Mr. Jochen Goller, President and CEO of the BMW Group
Marketing in digital era is a common challenge for practitioners in China, considering its fast evolving consumer perspective. For ambitious international brands committed to China market, consumer centrality drives the business success and needs to be analyzed thoroughly and implemented in bold action, with regard to digital acceptance, touch points, and new lifestyle of China’s rising youth. BMW, a premium carmaker with embedded innovation gene, is keen to ride the tide of auto industry transformation globally and in China. Mr. Jochen Goller, the President & CEO of BMW Group Region China, would like to share his experiences and established business cases on how BMW considers industry transformation, formulates the strategy of future mobility, and builds a young brand image with China’s unique technological enablers.
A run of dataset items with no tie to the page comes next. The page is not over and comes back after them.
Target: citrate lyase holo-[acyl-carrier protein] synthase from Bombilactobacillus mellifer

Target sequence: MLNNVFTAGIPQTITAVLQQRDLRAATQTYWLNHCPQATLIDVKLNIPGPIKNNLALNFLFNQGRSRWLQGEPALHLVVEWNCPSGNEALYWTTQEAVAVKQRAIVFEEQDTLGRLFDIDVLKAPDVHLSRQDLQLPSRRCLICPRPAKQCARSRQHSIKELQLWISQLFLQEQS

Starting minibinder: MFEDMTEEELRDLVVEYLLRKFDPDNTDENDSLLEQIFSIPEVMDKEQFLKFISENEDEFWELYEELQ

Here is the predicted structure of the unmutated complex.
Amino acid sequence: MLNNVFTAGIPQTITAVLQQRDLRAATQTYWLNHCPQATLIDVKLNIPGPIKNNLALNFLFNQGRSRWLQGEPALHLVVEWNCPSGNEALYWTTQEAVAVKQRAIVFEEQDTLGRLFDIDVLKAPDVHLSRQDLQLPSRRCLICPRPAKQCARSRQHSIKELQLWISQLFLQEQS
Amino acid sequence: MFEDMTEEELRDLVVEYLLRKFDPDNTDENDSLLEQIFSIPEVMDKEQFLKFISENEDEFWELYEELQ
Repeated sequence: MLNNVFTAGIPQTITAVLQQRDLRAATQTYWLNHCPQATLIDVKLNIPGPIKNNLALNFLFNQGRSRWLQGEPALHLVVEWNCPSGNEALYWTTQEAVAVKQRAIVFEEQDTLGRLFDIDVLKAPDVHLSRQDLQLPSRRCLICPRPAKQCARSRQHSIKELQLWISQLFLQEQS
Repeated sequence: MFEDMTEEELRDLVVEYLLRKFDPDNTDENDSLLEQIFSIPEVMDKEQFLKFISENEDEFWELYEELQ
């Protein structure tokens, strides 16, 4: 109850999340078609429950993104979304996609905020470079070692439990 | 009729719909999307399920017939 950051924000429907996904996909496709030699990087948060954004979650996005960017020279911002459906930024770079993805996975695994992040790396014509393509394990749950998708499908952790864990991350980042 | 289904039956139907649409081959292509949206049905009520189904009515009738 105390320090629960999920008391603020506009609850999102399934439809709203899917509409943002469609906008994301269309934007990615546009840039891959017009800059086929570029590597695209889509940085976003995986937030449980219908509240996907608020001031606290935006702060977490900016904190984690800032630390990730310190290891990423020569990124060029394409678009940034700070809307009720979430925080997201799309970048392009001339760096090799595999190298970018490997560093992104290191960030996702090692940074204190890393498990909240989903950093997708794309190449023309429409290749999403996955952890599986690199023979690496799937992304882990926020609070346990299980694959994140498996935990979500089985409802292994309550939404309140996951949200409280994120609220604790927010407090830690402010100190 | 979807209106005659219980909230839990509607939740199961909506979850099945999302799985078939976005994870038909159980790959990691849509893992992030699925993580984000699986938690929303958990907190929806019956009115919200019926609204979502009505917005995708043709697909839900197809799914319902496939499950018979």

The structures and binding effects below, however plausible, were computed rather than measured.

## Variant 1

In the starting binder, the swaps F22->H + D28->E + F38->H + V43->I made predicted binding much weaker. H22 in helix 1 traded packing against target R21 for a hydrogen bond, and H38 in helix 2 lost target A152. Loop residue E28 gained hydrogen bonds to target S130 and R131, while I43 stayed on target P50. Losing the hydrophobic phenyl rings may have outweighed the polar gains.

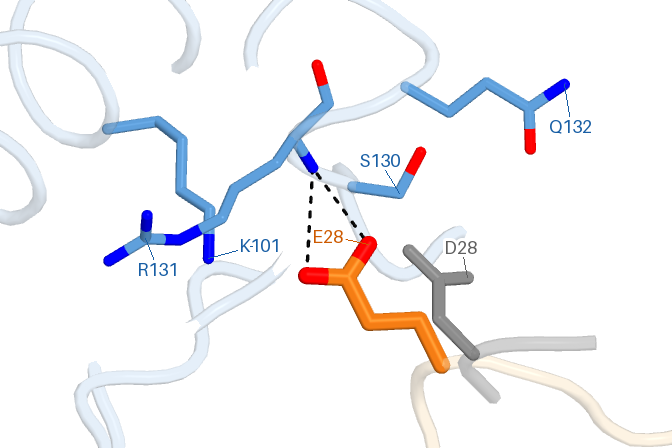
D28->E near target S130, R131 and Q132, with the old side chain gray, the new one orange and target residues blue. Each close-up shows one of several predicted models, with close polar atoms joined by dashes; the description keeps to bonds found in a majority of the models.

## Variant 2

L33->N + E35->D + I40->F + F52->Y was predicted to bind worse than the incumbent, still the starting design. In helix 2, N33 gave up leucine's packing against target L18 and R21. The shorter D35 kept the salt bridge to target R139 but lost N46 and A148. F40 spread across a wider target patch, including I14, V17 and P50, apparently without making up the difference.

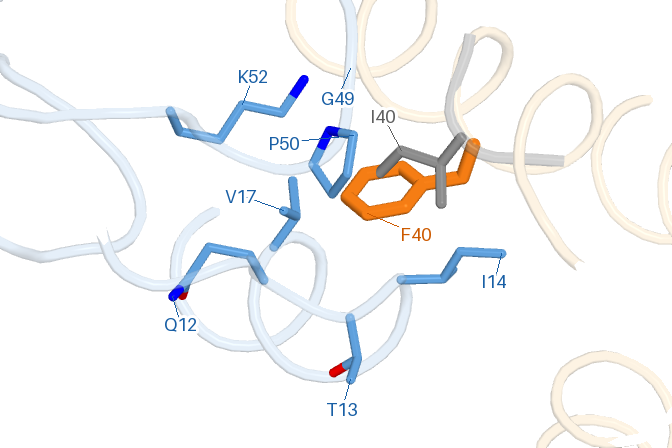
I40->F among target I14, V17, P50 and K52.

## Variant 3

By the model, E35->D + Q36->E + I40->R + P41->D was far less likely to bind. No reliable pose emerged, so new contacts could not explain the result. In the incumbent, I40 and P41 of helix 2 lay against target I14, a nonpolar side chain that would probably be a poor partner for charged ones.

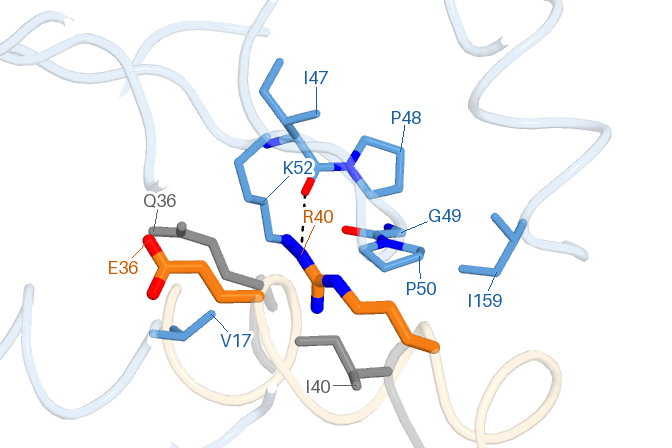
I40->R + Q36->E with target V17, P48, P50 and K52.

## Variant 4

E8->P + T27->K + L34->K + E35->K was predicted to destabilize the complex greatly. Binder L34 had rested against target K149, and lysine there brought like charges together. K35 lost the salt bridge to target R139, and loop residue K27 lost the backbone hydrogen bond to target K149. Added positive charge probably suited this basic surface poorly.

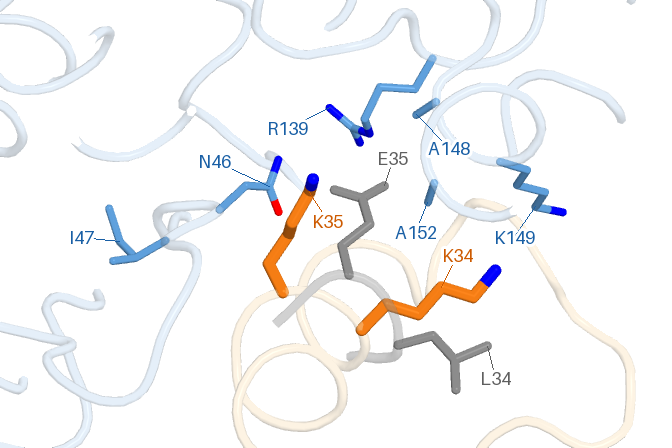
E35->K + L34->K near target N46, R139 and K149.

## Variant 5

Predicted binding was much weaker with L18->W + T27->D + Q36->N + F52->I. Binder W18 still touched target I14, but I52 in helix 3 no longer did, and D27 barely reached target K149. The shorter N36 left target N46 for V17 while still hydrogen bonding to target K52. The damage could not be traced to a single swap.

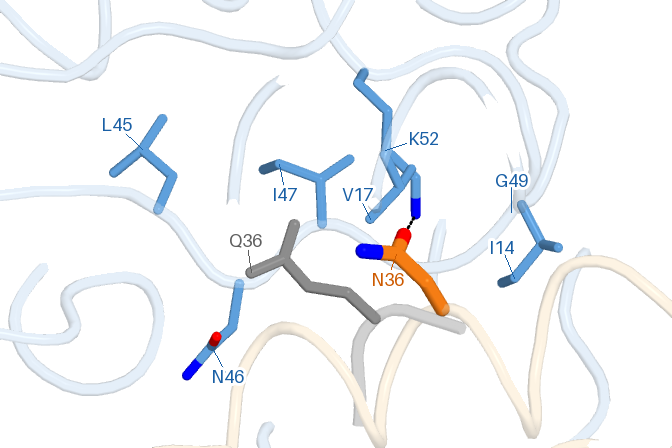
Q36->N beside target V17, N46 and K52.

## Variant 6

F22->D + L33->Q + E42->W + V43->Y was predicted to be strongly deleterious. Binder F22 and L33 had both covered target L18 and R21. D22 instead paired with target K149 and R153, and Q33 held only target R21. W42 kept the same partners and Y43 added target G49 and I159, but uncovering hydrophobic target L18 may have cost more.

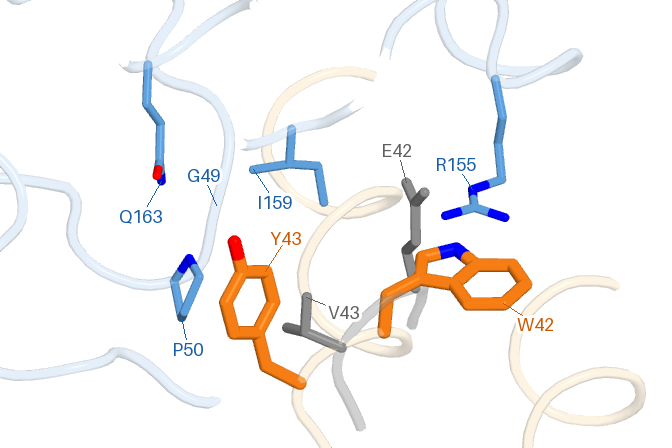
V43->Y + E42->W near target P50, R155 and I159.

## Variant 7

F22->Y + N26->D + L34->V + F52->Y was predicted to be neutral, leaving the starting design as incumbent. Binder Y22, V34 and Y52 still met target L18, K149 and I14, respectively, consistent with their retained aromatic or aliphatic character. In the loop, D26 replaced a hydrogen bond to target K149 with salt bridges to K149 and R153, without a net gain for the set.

Professor Xu xin, associate Dean met with Mr.Jochen Goller, President and CEO of BMW Group Region China
During his visit to Tsinghua University’s School of Economics and Management, Mr Jochen Goller, President and CEO of BMW Group Region China, delivered an exclusive insight into BMW’s Chinese endeavor, covering industry transformation, future mobility, and marketing in the digital era.
Goller’s first stint for BMW in China was a vastly different venture to now. At that time, thirteen years ago, BMW employed 2,000 people and sold 2,000 cars per year. Now BMW employees 20,000 people and last year sold 560,000 cars. Thirteen years ago people questioned his choice of location; for BMW, China wasn’t in the top 20 markets. Now China is the number one market; larger than the second and third markets combined. Their footprints grown enormously since that first stint, it’s now comprised of two vehicle plants, one engine plant, a high voltage battery assembly factory, three development sites, five regional offices and 600+ sales outlets; it’s a huge enterprise. And that’s not all, there R&D footprint has grown and is doubling in size every two to three years; before it was designed in China for China, now it’s designed in China for the rest of the world.
Mr.Jochen Goller, President and CEO of BMW Group Region China
The School of Economics and Management played a role in the cementing of China in the heart of BMW. After the 19th Communist Party of China (CPC) National Congress President Xi Jinping met with members of Tsinghua SEM Advisory Board, including Harald Krüger, Chairman of the Board of Management, BMW AG. Krüger was deeply impressed by President Xi’s clear agenda and the meeting greatly helped BMW’s understanding of China’s strategic vision; it’s made Goller’s life easier!
A key outcome of the meeting is BMW’s belief that China will be the first market to really go electric. BMW challenge is that they’re a car company that has to move into technology. The new players’ challenge is that they’re technology companies that have to become car companies, which is also not an easy challenge as Tesla is finding. Goller acknowledged that it’s a race that will take some prisoners, however he thought that BMW is well placed in this race due to its experience in producing electric cars – they’ve been selling electric cars for the last 7 years – and due to its foundations in the China market.
Having covered the how important China is in BMW future, Goller moved onto how they’ve had to adapt to the Chinese market. For example, their Chinese customers are much younger than in Europe, on average around 20 years younger, and many of their customers are first time buyers. So they’ve adapted, using digital centric marketing to capture this digital native audience.
Goller talked through examples of how they’ve done this. From e-games, to music videos, to celebrity designed cars, to creating content on WeChat moments, they’ve had extraordinary success with their campaigns and the younger generation has responded very positively to their efforts. Goller believes that there’s a huge opportunity to execute high quality work with a creative user base. To execute there are crucial must-win battles: gain in-depth customer insight ‘know your customers’, activate the right digital touch point – ‘spend big but wisely’, and finally, be bold on content – ‘yet interactive and relevant’.